A survey has found that Korea lags behind China and Japan in terms of the competitiveness of artificial intelligence (AI) researchers.

A survey has found that Korea lags behind China and Japan in terms of the quality and quantity of artificial intelligence (AI) researchers.


The Korea Economic Research Institute (KERI) under the Federation of Korean Industries (FKI) said on Dec. 15 that it has found that Korea’s human resources competitiveness in the AI sector was half of the level of the United States.

KERI conducted the survey last year on 30 experts in Korean industrial, academic and research communities.

The institute said Korean AI researchers’ competitiveness was 5.2 against 10 of the United States, which leads the global AI ​​industry. The levels of Japan and China were 6.0 and 8.1, respectively. This means that Korea's AI competitiveness ranked lower than that of Japan and China.

“At the same time, although AI-related human resources are fostered in Korea, they prefer to work in the United States, Europe or China since there are more opportunities in these countries,” KERI said.


Regarding the shortage rate of AI researchers in Korea, 20.7 percent of those surveyed cited 50 percent to 59 percent. They said that Korea suffered a 60.6 percent shortage of AI workforce on average, which means that only four AI researchers are supplied for every 10 required.


The most common method for fostering and securing AI specialists in Korea was to hire Korean and overseas master’s and doctorial degree holders, said 89.3 percent of the respondents who were allowed to choose one or more items. Following it was AI education (75.0 percent) for those already employed by companies and AI specialist program development with universities and colleges (46.4 percent). Korean companies need to acquire Korean or foreign AI companies or establish and acquire research institutes abroad to foster and secure AI engineers, 17.9 percent of them said. The Korea Economic Research Institute said that in actuality, global companies such as Amazon and Google and major Korean companies such as Samsung Electronics and Naver were recruiting AI specialist by taking over companies with researchers who could immediately collaborate with them or establishing overseas research institutes.

According to the results of the survey, the most common difficult thing to secure AI human resources was a lack of practical technical manpower (36.7 percent). The second most common reason was that it was difficult to pay salaries at the level of those in advanced countries (25.5 percent).

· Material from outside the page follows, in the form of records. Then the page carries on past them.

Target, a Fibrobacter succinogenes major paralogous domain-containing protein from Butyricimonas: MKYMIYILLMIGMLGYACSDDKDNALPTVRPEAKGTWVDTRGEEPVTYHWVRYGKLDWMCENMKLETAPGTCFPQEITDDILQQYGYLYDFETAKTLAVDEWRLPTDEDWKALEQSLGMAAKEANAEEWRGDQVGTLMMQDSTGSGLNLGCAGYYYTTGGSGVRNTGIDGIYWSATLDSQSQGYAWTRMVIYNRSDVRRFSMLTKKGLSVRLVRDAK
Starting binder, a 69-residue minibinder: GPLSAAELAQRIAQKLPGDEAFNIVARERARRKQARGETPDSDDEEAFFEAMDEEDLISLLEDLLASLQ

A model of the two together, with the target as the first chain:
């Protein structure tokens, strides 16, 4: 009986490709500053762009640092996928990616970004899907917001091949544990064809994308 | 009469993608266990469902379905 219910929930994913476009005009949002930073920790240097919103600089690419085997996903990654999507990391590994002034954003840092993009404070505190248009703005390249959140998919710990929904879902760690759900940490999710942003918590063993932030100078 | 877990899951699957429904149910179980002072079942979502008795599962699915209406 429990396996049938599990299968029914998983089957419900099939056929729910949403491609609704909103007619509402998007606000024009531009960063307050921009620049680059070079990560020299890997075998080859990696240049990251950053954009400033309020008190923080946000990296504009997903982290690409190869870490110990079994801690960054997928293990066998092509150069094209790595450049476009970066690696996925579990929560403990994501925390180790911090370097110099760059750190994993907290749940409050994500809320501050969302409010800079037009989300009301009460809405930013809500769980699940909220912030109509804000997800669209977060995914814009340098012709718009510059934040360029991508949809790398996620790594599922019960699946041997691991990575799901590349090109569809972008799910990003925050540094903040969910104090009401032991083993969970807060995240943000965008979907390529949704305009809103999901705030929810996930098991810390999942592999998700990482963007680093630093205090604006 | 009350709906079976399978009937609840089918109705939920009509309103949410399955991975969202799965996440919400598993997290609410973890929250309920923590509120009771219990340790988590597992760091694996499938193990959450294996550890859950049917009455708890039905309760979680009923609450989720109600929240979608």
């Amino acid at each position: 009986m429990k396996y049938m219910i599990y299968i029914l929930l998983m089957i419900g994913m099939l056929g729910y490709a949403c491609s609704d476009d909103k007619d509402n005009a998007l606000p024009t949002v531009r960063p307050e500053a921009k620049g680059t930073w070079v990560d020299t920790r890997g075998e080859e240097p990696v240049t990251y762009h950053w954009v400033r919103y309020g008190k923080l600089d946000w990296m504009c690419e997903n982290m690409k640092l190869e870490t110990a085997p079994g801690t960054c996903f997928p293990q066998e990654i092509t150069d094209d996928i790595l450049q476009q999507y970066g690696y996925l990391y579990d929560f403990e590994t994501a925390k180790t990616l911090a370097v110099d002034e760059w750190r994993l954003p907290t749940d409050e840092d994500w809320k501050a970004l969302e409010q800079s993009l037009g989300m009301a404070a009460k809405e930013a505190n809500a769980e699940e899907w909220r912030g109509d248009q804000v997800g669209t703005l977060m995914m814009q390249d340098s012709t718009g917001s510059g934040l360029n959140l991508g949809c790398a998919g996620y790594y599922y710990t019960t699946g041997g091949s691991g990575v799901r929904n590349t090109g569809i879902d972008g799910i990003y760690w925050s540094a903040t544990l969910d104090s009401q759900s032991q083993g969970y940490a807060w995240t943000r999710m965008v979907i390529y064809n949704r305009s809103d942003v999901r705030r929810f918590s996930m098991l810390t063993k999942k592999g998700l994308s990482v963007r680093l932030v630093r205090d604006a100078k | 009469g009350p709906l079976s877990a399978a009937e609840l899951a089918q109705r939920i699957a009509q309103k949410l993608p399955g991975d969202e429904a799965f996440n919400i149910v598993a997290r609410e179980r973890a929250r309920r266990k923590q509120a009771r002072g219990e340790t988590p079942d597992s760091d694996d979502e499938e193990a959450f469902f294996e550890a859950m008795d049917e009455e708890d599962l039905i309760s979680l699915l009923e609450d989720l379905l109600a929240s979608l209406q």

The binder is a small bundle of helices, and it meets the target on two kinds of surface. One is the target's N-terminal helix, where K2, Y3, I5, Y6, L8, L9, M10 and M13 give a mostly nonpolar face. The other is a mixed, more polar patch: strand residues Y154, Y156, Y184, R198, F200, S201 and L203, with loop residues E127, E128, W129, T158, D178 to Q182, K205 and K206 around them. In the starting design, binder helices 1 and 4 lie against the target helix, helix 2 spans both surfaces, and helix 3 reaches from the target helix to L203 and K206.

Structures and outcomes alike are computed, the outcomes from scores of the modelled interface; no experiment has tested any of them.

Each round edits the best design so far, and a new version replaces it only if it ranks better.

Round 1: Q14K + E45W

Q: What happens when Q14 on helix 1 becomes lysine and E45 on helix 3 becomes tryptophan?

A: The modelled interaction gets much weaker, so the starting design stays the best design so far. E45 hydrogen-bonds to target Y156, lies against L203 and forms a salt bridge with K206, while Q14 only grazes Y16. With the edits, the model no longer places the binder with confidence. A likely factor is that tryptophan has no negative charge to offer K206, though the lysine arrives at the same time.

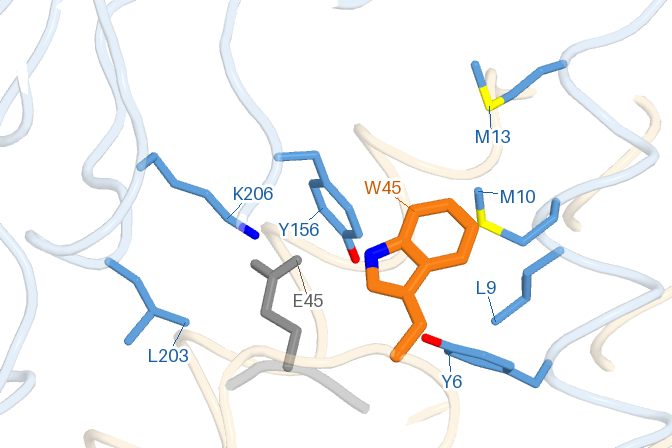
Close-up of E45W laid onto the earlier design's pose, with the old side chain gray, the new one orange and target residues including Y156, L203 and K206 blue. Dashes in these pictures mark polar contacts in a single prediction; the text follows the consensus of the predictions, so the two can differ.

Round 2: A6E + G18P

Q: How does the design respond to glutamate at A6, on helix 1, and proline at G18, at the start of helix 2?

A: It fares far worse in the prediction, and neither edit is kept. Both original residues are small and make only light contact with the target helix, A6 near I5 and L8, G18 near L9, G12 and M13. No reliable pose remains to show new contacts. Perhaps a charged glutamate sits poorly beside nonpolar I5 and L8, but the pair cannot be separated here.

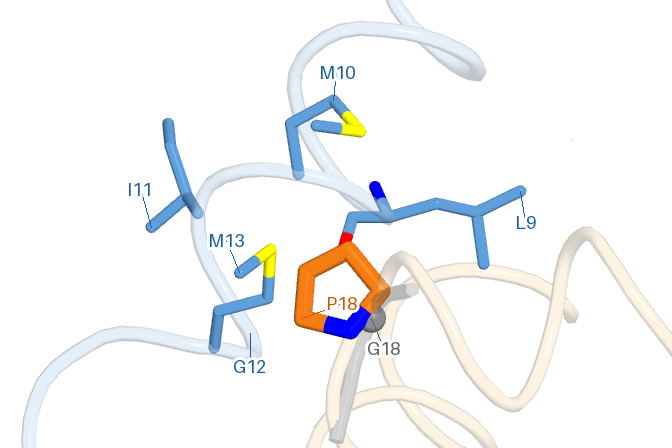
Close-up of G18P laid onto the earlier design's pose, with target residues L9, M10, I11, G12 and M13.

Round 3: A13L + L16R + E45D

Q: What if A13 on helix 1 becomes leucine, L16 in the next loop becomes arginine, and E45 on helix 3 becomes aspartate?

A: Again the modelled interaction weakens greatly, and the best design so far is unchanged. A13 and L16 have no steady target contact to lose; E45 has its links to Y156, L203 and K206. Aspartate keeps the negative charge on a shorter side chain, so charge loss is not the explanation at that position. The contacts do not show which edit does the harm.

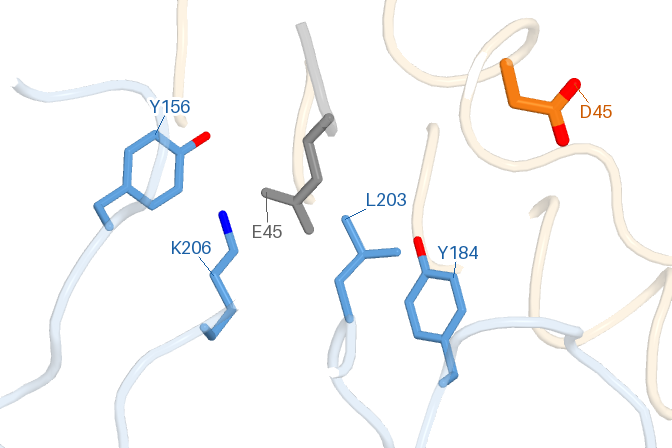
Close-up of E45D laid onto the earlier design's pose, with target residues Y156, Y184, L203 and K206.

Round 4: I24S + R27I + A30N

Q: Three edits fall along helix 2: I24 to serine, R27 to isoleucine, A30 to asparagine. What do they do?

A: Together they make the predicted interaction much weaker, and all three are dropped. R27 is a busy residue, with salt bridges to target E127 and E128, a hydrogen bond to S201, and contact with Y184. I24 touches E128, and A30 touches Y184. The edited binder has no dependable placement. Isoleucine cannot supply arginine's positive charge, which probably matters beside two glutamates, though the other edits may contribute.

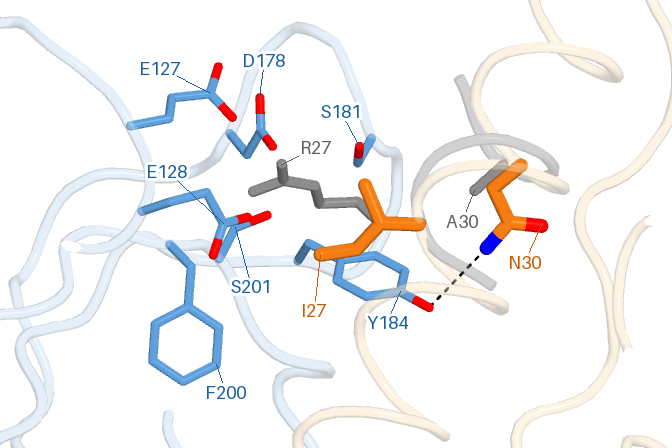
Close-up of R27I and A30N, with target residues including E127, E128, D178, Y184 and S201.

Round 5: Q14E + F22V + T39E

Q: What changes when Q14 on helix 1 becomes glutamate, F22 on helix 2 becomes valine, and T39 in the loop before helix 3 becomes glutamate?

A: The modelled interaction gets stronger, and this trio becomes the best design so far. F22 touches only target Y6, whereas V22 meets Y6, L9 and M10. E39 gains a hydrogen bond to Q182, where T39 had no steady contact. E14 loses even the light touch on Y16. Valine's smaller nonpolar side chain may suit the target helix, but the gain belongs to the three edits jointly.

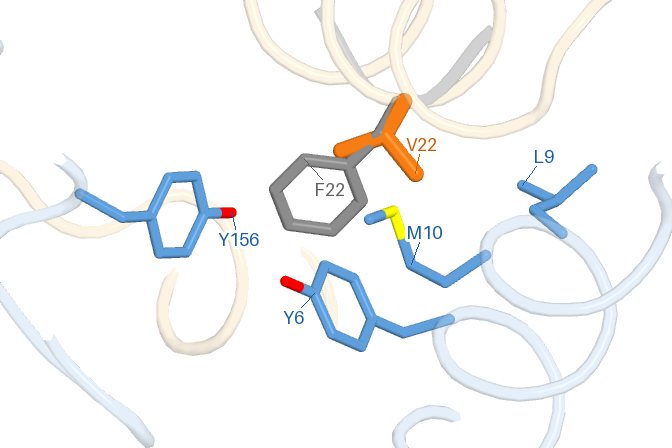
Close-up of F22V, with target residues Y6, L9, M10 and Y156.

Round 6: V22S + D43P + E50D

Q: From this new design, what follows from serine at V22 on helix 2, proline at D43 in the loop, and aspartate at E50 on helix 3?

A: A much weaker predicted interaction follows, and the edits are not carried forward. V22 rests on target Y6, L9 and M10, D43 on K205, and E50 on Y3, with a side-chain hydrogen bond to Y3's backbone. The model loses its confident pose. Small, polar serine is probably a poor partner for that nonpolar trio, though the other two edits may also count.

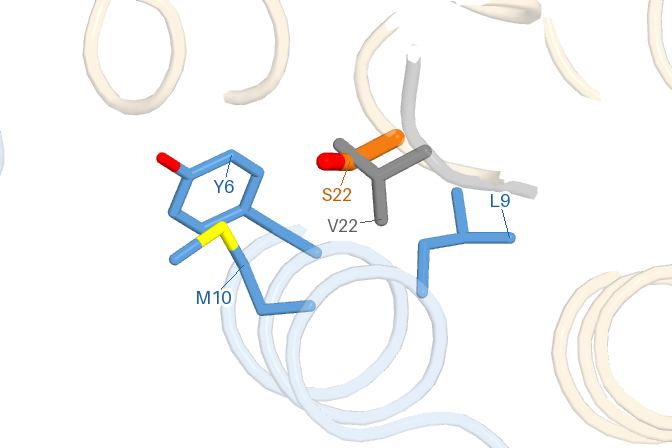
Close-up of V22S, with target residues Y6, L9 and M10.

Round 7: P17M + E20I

The most needed things for Korean AI talent development, the respondents said, were expanding educational infrastructure (37.8 percent); the easing of regulations that scotch technological innovation and the creation of new industries (21.1 percent); systematic support for AI-related startups, and AI human resources development by companies (13.3 percent); and creating a working environment and a corporate culture for attracting AI talent (12.2 percent).